Despite such arguments, many doctors have given up or cut back on nursing home care. In addition to low reimbursement and liability risks, they cite a variety of other reasons: too many phone calls, too much paperwork, too many regulations, commuting and scheduling problems, difficulty arranging call coverage, and unrealistic expectations or unreasonable demands by patients' families.
We spoke to doctors on both sides of the fence about the pros and cons of nursing home practice. Here's what they told us.
Reimbursement: Is it really inadequate? "When I started out in practice, I would do almost anything for an income," recalls Jeff Schultz, an FP in Baltimore. But like many physicians, he discovered that the reimbursements he received for nursing home visits simply didn't pay enough to justify the time and effort involved. Another doctor who gave up nursing homes complains that he was making less per hour for those visits than a home health nurse makes.
Frederic Porcase Jr., an FP in Jacksonville, FL, stopped seeing nursing home patients after his group's administrator told him he was losing money on them: "His data showed that for every dollar I made at the nursing homes, I lost three dollars in the office. It just didn't make economic sense."

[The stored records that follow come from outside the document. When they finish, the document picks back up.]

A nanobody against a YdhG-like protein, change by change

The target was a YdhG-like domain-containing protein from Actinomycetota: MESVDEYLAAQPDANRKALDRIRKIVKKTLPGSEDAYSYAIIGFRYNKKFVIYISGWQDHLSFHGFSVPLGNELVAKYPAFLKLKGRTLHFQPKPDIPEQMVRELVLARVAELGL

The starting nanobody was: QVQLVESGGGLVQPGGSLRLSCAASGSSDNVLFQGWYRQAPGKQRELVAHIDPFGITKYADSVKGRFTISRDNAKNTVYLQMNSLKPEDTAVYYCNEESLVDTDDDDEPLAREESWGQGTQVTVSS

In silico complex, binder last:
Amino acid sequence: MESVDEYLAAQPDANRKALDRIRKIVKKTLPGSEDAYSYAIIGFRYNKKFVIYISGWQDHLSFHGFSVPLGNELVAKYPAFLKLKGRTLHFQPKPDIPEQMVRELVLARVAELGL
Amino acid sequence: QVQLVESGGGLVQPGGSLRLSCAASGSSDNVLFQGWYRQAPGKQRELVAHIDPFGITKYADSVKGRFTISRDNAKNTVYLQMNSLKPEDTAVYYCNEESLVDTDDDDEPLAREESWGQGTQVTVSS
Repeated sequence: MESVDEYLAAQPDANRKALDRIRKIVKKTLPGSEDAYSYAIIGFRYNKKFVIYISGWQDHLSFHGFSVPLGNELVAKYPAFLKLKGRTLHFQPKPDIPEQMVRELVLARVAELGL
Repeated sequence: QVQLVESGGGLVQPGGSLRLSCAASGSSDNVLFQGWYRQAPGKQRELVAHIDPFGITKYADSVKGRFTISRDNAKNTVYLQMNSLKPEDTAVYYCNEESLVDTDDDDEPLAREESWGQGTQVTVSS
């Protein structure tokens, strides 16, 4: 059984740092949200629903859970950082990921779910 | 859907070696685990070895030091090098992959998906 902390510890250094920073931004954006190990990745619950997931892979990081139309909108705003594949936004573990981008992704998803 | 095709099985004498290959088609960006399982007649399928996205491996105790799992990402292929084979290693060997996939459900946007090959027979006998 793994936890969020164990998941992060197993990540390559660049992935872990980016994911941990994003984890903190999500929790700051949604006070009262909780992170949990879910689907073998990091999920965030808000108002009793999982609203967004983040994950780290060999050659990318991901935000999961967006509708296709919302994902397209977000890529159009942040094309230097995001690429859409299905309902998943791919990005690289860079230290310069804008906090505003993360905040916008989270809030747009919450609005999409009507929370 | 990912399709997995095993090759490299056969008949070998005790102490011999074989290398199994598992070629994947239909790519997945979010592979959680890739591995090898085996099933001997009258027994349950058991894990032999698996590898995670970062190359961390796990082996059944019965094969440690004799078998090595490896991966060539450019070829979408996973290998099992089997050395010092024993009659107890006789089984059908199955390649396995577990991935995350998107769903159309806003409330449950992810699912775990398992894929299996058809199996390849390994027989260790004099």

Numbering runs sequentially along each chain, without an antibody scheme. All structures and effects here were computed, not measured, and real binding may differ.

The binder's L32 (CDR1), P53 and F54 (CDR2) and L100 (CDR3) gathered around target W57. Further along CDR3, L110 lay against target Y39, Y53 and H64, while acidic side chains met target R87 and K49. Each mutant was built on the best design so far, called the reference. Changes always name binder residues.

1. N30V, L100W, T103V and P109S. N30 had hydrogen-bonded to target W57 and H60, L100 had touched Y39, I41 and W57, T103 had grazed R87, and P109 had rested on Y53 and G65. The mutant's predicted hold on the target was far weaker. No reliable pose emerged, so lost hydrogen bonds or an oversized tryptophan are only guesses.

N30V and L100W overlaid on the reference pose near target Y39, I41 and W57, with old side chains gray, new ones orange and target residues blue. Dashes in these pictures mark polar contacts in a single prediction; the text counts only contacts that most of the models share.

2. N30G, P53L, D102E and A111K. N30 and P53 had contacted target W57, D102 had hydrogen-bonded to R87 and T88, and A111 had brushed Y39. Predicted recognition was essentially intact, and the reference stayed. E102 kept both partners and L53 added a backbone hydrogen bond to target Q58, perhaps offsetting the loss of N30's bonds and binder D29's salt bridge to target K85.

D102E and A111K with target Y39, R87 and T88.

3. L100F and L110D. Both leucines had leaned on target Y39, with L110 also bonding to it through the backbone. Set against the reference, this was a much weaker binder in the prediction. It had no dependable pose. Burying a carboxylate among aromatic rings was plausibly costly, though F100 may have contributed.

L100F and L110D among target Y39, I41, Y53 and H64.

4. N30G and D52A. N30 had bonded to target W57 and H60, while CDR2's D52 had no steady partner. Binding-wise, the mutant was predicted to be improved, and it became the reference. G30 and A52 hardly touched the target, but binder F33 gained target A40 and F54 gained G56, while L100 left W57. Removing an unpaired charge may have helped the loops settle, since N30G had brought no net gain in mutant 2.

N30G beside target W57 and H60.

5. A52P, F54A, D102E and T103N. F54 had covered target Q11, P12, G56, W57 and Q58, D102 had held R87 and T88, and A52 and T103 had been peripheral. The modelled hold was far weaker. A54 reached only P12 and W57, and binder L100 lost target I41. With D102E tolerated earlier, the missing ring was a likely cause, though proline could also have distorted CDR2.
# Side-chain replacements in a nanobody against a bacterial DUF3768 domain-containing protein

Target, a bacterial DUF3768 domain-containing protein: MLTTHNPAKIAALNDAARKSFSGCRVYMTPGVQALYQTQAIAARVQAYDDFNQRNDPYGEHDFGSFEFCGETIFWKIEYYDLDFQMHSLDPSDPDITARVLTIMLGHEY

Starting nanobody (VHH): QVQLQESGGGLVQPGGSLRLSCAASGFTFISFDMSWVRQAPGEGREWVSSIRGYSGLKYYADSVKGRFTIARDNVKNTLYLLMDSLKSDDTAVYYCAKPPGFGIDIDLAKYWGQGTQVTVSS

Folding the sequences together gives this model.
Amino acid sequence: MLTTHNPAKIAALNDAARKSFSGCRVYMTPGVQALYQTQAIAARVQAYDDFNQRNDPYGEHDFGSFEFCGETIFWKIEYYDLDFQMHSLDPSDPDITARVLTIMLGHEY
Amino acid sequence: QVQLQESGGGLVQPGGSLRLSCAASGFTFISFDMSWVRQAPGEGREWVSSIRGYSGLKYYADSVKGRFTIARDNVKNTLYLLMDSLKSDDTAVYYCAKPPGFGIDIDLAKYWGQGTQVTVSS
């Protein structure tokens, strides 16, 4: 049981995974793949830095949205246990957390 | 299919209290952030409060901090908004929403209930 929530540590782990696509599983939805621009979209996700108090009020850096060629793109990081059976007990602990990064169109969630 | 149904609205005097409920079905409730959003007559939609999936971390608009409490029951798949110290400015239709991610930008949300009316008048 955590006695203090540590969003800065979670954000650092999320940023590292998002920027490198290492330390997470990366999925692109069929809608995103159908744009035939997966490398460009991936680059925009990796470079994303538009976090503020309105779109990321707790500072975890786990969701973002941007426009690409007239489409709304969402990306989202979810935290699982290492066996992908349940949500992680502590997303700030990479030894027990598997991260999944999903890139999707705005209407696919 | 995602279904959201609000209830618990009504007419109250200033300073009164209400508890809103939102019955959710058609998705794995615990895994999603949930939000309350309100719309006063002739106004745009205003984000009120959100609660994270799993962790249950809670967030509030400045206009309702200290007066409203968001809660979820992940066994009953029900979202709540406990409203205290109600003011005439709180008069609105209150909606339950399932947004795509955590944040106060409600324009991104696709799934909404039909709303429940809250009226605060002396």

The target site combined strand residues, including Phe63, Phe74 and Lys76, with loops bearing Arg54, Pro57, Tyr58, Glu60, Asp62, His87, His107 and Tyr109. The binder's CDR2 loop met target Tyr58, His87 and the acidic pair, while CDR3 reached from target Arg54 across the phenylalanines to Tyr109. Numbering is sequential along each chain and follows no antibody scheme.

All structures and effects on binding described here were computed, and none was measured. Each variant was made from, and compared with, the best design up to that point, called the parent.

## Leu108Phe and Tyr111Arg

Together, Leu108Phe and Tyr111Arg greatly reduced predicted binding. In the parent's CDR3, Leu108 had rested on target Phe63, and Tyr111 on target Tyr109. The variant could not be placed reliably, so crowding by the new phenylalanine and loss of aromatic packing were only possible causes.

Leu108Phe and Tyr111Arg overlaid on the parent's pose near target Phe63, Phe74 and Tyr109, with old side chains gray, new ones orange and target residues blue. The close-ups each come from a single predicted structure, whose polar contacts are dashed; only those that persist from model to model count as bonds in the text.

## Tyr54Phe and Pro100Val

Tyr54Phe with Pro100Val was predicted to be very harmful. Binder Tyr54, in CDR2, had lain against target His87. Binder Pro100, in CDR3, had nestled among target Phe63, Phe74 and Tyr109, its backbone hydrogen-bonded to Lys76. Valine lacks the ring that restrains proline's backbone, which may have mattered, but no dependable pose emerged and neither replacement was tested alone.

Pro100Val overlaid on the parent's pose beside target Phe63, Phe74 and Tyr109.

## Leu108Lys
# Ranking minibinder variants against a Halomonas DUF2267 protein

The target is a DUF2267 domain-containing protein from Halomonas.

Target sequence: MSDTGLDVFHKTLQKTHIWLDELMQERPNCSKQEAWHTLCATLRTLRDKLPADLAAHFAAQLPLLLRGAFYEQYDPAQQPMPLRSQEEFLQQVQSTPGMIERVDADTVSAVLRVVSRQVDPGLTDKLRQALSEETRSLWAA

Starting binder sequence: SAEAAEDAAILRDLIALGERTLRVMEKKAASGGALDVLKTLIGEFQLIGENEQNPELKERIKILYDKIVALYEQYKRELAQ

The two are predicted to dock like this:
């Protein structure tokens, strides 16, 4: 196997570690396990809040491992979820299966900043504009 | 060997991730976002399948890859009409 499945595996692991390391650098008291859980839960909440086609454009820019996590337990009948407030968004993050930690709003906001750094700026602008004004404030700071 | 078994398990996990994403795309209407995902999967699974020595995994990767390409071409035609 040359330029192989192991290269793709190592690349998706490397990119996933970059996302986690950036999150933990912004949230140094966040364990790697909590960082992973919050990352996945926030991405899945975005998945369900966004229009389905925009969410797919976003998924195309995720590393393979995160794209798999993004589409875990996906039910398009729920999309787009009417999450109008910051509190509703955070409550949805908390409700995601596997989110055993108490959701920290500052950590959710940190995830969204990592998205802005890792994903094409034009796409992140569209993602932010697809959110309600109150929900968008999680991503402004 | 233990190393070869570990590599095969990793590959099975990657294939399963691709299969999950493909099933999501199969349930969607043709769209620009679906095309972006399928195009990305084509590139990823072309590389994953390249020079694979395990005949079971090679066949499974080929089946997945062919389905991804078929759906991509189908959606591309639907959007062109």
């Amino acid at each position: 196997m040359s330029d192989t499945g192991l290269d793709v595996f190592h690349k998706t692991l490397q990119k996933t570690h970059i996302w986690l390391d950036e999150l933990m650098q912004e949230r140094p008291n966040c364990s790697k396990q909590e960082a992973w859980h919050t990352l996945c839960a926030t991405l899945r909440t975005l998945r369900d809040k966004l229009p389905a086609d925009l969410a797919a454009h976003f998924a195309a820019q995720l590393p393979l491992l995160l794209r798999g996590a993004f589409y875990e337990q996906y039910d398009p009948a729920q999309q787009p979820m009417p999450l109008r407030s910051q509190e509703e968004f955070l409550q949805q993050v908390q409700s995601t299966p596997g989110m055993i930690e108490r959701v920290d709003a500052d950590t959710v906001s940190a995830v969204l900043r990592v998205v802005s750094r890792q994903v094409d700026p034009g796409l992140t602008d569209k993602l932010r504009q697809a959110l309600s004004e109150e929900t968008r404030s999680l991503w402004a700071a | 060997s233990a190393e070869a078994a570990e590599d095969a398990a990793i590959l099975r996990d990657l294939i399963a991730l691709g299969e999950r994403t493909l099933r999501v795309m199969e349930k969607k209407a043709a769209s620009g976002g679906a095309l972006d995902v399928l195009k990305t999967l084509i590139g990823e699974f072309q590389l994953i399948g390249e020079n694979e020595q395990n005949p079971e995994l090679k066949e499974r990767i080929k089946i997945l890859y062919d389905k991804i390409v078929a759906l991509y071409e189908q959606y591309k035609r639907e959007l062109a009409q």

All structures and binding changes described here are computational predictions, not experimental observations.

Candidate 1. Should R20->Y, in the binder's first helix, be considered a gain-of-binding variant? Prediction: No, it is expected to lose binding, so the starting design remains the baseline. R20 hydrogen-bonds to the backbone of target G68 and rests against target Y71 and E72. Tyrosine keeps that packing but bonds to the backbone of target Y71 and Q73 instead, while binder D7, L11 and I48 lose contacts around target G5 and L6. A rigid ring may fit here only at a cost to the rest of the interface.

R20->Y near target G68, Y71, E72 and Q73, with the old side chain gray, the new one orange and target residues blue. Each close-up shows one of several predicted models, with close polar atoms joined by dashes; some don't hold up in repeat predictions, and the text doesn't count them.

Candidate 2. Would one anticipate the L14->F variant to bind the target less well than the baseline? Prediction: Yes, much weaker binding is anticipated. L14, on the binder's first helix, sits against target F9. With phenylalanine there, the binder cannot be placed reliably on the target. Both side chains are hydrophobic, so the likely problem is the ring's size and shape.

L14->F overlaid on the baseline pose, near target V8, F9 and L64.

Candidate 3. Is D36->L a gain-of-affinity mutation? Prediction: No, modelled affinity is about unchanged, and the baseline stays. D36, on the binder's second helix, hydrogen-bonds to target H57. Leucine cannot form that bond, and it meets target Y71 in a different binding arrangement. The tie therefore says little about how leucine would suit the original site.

Still, plenty of doctors feel that nursing home reimbursements, though relatively low, are worth the effort. Richard Waltman, an FP in Tacoma, WA, says one problem is that many physicians don't charge enough. (See "Coding Consult: Homing in on nursing home codes," Aug. 9, 2002, available at http://www.memag.com/memag/article/articleDetail.jsp?id=117359). "Some doctors seem almost embarrassed to charge for nursing home visits," he says. "That reinforces the notion that these patients are somehow less important than the ones they see in their office or the hospital."
To support those codes, however, doctors should carefully document the visits and other contacts with the patients, their families, the nursing home staff, and other physicians.
Many doctors supplement their nursing home income by serving as part-time medical directors at one or more facilities. Members of the American Medical Directors Association, mostly internists and FPs, typically work six to 10 hours a month at each facility, earning an average of $130 an hour.